▶ **What is required**: Pick out the lines below with "helix" and list them.

▶ **Records from a collection**:
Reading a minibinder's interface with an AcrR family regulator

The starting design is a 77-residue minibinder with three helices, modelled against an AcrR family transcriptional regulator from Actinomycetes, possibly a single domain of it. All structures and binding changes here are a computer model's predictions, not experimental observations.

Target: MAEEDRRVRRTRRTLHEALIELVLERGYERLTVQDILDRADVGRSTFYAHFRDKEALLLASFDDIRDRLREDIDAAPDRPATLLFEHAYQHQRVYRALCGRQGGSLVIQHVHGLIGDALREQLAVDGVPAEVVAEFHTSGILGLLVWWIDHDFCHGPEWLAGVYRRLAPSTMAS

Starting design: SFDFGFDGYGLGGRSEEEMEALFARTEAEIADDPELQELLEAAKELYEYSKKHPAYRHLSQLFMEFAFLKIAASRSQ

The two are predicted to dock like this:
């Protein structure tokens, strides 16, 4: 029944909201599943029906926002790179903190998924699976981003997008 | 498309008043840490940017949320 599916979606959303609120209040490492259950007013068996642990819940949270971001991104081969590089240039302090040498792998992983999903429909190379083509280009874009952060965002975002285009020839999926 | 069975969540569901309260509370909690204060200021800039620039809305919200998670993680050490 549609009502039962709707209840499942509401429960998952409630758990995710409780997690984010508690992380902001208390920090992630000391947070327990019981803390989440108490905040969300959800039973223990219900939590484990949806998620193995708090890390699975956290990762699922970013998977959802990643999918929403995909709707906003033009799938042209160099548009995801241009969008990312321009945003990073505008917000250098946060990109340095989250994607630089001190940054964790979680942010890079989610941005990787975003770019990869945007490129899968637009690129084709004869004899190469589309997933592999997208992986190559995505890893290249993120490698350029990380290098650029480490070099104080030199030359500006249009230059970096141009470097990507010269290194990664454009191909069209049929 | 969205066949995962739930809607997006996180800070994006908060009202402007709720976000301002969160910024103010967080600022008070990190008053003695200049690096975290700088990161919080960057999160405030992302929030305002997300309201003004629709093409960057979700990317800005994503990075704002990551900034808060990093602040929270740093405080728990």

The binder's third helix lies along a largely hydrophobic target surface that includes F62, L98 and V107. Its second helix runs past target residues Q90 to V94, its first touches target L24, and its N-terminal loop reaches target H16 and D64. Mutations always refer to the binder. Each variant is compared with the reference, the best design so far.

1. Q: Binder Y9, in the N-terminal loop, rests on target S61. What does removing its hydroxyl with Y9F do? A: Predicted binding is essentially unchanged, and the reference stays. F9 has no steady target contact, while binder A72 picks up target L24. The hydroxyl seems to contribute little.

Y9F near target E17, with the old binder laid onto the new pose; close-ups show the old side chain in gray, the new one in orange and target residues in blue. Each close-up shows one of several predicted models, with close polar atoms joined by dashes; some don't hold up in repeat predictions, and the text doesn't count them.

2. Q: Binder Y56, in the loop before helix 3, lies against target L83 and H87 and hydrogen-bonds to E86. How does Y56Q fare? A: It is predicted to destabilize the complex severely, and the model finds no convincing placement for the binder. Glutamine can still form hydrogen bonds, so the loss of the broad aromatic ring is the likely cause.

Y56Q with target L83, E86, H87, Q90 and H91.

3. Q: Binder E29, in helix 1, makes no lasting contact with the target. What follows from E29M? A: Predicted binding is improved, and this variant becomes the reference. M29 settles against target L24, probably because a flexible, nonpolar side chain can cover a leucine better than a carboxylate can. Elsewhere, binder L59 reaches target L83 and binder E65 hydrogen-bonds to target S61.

* * *

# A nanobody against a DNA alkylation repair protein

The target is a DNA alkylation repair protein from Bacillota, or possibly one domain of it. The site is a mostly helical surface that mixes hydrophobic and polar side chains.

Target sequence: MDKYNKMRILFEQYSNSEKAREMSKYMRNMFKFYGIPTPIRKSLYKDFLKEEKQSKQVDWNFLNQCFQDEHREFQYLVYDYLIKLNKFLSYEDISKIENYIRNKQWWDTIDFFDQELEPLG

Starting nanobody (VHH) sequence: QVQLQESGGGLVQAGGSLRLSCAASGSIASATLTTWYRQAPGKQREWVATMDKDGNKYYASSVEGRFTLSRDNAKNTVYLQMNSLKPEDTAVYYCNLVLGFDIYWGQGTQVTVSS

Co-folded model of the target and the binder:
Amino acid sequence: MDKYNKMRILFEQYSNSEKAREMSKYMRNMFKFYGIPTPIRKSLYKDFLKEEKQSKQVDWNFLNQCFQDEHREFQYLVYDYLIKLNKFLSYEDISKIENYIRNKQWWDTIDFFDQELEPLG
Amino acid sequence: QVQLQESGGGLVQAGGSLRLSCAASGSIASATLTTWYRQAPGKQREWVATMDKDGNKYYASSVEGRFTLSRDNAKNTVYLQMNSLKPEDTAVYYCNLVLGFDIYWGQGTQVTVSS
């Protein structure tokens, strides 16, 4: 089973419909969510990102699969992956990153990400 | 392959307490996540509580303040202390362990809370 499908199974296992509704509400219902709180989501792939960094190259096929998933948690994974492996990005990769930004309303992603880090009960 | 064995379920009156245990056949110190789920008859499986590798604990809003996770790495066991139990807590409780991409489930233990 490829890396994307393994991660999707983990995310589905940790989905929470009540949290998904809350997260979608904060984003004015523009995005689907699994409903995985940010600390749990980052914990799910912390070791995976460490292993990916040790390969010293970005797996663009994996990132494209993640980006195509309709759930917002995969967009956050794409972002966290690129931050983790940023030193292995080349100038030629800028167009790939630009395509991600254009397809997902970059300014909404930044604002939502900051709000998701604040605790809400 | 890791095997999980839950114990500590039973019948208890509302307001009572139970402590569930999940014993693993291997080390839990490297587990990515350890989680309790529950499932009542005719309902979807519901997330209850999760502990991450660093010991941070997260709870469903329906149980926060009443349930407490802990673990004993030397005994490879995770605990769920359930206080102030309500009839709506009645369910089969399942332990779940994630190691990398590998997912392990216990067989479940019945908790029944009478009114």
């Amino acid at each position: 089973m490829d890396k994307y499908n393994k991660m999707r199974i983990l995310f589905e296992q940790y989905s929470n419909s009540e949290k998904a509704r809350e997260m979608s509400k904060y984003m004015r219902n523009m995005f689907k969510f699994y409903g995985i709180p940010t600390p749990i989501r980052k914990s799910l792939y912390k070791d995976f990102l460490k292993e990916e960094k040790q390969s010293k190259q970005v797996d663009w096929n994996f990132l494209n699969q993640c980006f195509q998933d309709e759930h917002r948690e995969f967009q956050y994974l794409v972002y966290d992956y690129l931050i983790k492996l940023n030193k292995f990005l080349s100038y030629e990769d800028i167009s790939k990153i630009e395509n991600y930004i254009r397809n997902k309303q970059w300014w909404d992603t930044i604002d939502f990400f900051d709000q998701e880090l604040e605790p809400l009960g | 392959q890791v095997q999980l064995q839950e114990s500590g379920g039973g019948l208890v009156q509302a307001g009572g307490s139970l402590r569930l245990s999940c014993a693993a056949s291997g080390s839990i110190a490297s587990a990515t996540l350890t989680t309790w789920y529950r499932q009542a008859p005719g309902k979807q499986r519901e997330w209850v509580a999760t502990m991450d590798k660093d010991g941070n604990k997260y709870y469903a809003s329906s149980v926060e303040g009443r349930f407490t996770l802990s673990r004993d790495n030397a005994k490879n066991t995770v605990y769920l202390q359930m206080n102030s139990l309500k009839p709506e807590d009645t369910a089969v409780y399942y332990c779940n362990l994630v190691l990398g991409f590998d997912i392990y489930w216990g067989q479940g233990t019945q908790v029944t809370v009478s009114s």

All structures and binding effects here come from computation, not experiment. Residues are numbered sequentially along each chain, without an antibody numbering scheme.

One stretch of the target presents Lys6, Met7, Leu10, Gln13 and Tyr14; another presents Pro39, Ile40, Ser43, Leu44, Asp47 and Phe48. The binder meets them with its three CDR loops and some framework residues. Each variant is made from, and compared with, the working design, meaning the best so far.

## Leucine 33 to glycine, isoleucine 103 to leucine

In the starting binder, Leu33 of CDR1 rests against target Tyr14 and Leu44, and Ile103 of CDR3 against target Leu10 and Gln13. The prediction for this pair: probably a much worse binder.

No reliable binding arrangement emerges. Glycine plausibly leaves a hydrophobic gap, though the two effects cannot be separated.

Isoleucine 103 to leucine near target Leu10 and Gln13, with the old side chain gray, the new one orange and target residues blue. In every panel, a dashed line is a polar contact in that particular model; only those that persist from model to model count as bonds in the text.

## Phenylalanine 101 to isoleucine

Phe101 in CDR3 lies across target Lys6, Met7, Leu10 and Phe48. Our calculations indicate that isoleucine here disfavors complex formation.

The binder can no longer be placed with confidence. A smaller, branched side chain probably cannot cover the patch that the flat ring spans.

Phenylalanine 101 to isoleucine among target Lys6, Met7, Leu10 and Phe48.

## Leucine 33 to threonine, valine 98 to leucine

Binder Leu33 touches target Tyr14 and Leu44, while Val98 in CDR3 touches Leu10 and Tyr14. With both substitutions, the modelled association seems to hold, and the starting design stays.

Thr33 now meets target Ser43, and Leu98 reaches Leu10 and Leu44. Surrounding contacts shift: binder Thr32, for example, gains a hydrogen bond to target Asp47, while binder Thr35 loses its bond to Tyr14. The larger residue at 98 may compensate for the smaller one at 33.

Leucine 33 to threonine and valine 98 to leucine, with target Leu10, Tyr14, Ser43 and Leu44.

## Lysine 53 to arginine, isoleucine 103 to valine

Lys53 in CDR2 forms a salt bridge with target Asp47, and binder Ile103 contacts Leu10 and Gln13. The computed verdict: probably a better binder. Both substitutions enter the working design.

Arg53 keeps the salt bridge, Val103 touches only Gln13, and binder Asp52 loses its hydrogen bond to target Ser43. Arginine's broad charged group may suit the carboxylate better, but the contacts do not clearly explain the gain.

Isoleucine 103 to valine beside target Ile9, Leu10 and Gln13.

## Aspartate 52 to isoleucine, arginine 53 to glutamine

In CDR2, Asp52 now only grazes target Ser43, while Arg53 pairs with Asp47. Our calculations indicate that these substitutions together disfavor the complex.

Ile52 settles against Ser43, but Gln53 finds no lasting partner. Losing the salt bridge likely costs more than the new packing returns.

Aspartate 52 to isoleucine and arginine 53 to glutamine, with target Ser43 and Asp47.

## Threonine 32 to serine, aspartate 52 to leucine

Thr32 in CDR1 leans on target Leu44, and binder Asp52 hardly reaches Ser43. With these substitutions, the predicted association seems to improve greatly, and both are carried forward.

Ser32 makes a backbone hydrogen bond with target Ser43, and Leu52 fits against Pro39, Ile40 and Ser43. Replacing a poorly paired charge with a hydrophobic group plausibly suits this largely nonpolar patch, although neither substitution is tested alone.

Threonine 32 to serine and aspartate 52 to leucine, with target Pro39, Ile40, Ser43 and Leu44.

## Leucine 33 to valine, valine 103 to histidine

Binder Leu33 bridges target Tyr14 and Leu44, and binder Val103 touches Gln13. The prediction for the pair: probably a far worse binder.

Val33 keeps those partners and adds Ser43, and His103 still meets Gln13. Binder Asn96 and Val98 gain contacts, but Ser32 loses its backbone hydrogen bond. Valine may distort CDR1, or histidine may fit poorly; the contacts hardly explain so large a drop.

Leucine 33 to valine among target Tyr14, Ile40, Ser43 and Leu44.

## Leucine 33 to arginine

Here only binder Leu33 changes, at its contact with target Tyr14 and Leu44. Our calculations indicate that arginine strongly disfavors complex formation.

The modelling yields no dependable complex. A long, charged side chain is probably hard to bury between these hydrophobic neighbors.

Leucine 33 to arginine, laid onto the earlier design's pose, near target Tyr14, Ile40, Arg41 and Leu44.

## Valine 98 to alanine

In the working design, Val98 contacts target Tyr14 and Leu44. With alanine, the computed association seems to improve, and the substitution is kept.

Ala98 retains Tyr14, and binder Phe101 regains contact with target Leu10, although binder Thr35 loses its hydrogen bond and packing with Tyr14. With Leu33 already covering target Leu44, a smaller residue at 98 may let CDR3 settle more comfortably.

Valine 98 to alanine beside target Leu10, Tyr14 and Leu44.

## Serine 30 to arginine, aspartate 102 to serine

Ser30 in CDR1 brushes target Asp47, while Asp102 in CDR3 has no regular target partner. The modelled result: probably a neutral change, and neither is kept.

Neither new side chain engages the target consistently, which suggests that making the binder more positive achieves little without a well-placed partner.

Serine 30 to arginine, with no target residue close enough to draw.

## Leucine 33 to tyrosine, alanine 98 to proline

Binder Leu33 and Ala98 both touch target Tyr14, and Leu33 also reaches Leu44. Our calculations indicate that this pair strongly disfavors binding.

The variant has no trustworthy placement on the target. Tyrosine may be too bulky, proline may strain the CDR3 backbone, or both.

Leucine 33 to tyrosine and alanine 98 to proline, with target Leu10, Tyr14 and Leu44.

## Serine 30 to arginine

---

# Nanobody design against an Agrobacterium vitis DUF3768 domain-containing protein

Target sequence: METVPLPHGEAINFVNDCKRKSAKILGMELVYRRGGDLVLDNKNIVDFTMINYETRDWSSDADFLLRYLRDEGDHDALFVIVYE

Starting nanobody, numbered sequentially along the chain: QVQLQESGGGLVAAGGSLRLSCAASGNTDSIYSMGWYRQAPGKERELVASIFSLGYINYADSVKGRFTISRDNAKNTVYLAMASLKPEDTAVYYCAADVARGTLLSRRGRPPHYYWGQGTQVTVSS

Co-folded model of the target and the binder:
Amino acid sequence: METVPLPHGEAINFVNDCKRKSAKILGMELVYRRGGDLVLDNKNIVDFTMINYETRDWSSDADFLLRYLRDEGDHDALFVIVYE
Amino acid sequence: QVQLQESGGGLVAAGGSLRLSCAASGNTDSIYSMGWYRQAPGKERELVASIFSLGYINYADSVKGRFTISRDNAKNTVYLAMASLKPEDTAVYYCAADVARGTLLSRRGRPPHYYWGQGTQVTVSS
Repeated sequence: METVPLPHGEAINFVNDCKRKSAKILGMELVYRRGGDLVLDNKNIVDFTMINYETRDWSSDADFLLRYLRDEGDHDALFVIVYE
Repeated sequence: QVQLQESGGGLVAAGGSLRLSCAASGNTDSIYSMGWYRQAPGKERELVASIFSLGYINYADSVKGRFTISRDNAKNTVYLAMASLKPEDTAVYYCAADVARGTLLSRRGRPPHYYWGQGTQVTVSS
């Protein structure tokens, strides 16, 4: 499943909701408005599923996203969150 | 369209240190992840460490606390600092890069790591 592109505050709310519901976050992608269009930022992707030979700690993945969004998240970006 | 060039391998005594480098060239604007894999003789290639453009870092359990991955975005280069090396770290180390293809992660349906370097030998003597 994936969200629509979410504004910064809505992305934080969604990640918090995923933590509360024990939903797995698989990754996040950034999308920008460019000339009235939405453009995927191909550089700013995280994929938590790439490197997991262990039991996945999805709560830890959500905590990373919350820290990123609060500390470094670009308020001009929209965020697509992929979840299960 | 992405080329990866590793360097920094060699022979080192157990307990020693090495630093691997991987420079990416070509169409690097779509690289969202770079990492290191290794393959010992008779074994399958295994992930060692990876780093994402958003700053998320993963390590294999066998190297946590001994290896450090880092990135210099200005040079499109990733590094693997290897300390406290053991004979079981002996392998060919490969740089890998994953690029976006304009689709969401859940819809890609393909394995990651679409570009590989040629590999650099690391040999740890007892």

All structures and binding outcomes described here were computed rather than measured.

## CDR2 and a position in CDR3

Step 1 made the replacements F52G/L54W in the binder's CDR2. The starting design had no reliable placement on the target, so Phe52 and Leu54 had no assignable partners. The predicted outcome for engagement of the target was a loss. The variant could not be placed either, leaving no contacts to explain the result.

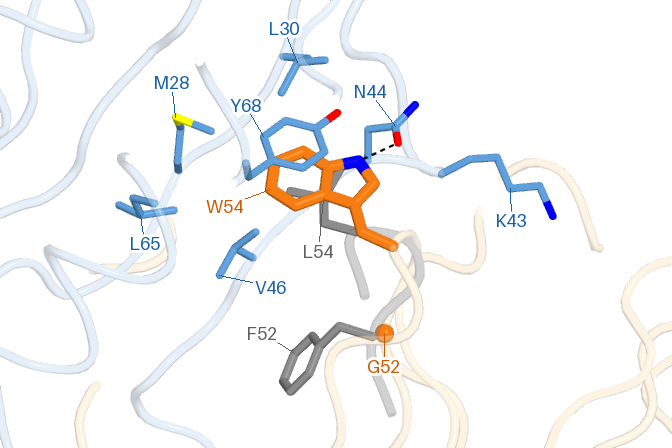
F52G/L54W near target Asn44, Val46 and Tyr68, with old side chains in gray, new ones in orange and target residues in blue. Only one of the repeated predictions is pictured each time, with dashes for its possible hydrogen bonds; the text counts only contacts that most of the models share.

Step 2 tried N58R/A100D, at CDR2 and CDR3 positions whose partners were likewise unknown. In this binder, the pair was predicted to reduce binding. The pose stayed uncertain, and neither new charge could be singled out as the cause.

▶ **Result of the exercise**:
The binder's third helix lies along a largely hydrophobic target surface that includes F62, L98 and V107. Its second helix runs past target residues Q90 to V94, its first touches target L24, and its N-terminal loop reaches target H16 and D64. Mutations always refer to the binder. Each variant is compared with the reference, the best design so far.
2. Q: Binder Y56, in the loop before helix 3, lies against target L83 and H87 and hydrogen-bonds to E86. How does Y56Q fare? A: It is predicted to destabilize the complex severely, and the model finds no convincing placement for the binder. Glutamine can still form hydrogen bonds, so the loss of the broad aromatic ring is the likely cause.
3. Q: Binder E29, in helix 1, makes no lasting contact with the target. What follows from E29M? A: Predicted binding is improved, and this variant becomes the reference. M29 settles against target L24, probably because a flexible, nonpolar side chain can cover a leucine better than a carboxylate can. Elsewhere, binder L59 reaches target L83 and binder E65 hydrogen-bonds to target S61.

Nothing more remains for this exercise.